*** Data in this exercise ***
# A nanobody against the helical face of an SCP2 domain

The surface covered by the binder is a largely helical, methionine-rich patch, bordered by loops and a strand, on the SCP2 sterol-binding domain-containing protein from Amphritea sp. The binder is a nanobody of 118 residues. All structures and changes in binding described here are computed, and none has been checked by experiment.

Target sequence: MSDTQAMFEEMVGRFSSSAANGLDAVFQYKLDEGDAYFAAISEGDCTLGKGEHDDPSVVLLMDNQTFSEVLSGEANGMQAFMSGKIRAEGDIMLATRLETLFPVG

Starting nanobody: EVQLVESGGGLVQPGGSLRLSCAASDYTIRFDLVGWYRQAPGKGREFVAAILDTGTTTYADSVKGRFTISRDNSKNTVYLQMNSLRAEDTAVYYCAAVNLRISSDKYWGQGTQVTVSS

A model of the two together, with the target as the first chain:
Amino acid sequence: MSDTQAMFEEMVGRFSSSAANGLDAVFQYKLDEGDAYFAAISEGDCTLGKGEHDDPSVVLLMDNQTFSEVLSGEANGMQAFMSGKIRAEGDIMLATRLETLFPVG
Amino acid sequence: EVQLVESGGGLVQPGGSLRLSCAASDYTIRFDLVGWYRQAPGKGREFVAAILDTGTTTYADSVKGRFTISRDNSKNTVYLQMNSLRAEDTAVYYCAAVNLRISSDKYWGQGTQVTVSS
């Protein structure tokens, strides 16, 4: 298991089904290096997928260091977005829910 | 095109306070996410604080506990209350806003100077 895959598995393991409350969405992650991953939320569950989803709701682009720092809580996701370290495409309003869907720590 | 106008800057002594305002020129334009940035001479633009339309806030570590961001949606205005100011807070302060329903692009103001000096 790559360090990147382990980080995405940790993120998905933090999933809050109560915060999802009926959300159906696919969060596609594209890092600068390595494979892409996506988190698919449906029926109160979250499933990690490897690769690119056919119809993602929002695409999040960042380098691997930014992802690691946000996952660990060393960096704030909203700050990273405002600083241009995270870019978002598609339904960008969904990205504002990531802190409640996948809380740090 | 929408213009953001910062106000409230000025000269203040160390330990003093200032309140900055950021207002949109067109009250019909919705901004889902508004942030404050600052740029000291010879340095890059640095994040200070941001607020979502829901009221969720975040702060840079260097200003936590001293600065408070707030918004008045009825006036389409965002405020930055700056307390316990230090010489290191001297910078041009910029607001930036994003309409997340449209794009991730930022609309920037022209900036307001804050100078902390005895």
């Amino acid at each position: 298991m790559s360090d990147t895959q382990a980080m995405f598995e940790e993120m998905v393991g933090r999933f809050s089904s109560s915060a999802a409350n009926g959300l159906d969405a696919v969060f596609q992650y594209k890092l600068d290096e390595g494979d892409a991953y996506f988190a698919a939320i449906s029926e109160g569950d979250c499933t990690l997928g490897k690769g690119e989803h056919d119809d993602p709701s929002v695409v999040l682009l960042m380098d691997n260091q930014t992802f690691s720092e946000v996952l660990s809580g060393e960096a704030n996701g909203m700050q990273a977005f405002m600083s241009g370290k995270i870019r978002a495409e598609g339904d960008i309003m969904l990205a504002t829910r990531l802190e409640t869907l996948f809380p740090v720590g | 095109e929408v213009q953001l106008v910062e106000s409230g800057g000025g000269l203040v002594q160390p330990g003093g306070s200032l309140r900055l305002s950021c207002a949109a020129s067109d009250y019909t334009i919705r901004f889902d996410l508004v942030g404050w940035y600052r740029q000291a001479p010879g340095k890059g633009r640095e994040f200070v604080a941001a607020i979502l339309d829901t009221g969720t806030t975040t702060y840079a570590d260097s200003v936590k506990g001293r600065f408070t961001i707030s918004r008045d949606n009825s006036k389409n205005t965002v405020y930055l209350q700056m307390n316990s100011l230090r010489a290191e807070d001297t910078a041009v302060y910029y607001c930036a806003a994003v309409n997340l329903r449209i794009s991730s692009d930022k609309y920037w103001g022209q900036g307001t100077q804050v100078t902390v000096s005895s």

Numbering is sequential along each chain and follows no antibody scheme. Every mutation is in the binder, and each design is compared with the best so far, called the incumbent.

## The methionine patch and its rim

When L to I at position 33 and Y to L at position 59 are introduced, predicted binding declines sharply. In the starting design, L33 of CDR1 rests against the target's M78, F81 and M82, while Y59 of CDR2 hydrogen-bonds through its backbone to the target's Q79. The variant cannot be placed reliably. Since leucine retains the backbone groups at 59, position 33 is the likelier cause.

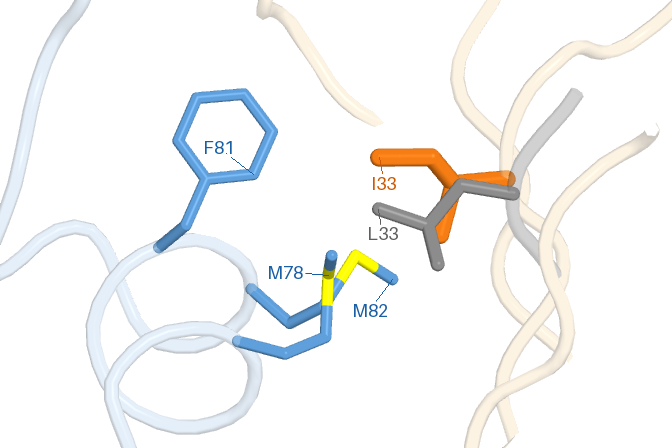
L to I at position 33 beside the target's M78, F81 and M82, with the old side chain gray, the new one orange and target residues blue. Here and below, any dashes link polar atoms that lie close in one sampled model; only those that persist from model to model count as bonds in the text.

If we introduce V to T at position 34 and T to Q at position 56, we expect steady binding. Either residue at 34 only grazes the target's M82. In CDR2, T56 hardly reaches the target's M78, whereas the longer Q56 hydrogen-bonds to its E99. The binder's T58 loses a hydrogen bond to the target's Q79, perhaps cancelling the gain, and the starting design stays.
*** End of Data in this exercise ***
● **Aim of the task**:
Nothing in the entries above should change when they are printed again, except that the pictures are dropped.

● **Exercise output**:
# A nanobody against the helical face of an SCP2 domain

The surface covered by the binder is a largely helical, methionine-rich patch, bordered by loops and a strand, on the SCP2 sterol-binding domain-containing protein from Amphritea sp. The binder is a nanobody of 118 residues. All structures and changes in binding described here are computed, and none has been checked by experiment.

Target sequence: MSDTQAMFEEMVGRFSSSAANGLDAVFQYKLDEGDAYFAAISEGDCTLGKGEHDDPSVVLLMDNQTFSEVLSGEANGMQAFMSGKIRAEGDIMLATRLETLFPVG

Starting nanobody: EVQLVESGGGLVQPGGSLRLSCAASDYTIRFDLVGWYRQAPGKGREFVAAILDTGTTTYADSVKGRFTISRDNSKNTVYLQMNSLRAEDTAVYYCAAVNLRISSDKYWGQGTQVTVSS

A model of the two together, with the target as the first chain:
Amino acid sequence: MSDTQAMFEEMVGRFSSSAANGLDAVFQYKLDEGDAYFAAISEGDCTLGKGEHDDPSVVLLMDNQTFSEVLSGEANGMQAFMSGKIRAEGDIMLATRLETLFPVG
Amino acid sequence: EVQLVESGGGLVQPGGSLRLSCAASDYTIRFDLVGWYRQAPGKGREFVAAILDTGTTTYADSVKGRFTISRDNSKNTVYLQMNSLRAEDTAVYYCAAVNLRISSDKYWGQGTQVTVSS
């Protein structure tokens, strides 16, 4: 298991089904290096997928260091977005829910 | 095109306070996410604080506990209350806003100077 895959598995393991409350969405992650991953939320569950989803709701682009720092809580996701370290495409309003869907720590 | 106008800057002594305002020129334009940035001479633009339309806030570590961001949606205005100011807070302060329903692009103001000096 790559360090990147382990980080995405940790993120998905933090999933809050109560915060999802009926959300159906696919969060596609594209890092600068390595494979892409996506988190698919449906029926109160979250499933990690490897690769690119056919119809993602929002695409999040960042380098691997930014992802690691946000996952660990060393960096704030909203700050990273405002600083241009995270870019978002598609339904960008969904990205504002990531802190409640996948809380740090 | 929408213009953001910062106000409230000025000269203040160390330990003093200032309140900055950021207002949109067109009250019909919705901004889902508004942030404050600052740029000291010879340095890059640095994040200070941001607020979502829901009221969720975040702060840079260097200003936590001293600065408070707030918004008045009825006036389409965002405020930055700056307390316990230090010489290191001297910078041009910029607001930036994003309409997340449209794009991730930022609309920037022209900036307001804050100078902390005895």
């Amino acid at each position: 298991m790559s360090d990147t895959q382990a980080m995405f598995e940790e993120m998905v393991g933090r999933f809050s089904s109560s915060a999802a409350n009926g959300l159906d969405a696919v969060f596609q992650y594209k890092l600068d290096e390595g494979d892409a991953y996506f988190a698919a939320i449906s029926e109160g569950d979250c499933t990690l997928g490897k690769g690119e989803h056919d119809d993602p709701s929002v695409v999040l682009l960042m380098d691997n260091q930014t992802f690691s720092e946000v996952l660990s809580g060393e960096a704030n996701g909203m700050q990273a977005f405002m600083s241009g370290k995270i870019r978002a495409e598609g339904d960008i309003m969904l990205a504002t829910r990531l802190e409640t869907l996948f809380p740090v720590g | 095109e929408v213009q953001l106008v910062e106000s409230g800057g000025g000269l203040v002594q160390p330990g003093g306070s200032l309140r900055l305002s950021c207002a949109a020129s067109d009250y019909t334009i919705r901004f889902d996410l508004v942030g404050w940035y600052r740029q000291a001479p010879g340095k890059g633009r640095e994040f200070v604080a941001a607020i979502l339309d829901t009221g969720t806030t975040t702060y840079a570590d260097s200003v936590k506990g001293r600065f408070t961001i707030s918004r008045d949606n009825s006036k389409n205005t965002v405020y930055l209350q700056m307390n316990s100011l230090r010489a290191e807070d001297t910078a041009v302060y910029y607001c930036a806003a994003v309409n997340l329903r449209i794009s991730s692009d930022k609309y920037w103001g022209q900036g307001t100077q804050v100078t902390v000096s005895s």

Numbering is sequential along each chain and follows no antibody scheme. Every mutation is in the binder, and each design is compared with the best so far, called the incumbent.

## The methionine patch and its rim

When L to I at position 33 and Y to L at position 59 are introduced, predicted binding declines sharply. In the starting design, L33 of CDR1 rests against the target's M78, F81 and M82, while Y59 of CDR2 hydrogen-bonds through its backbone to the target's Q79. The variant cannot be placed reliably. Since leucine retains the backbone groups at 59, position 33 is the likelier cause.

L to I at position 33 beside the target's M78, F81 and M82, with the old side chain gray, the new one orange and target residues blue. Here and below, any dashes link polar atoms that lie close in one sampled model; only those that persist from model to model count as bonds in the text.

If we introduce V to T at position 34 and T to Q at position 56, we expect steady binding. Either residue at 34 only grazes the target's M82. In CDR2, T56 hardly reaches the target's M78, whereas the longer Q56 hydrogen-bonds to its E99. The binder's T58 loses a hydrogen bond to the target's Q79, perhaps cancelling the gain, and the starting design stays.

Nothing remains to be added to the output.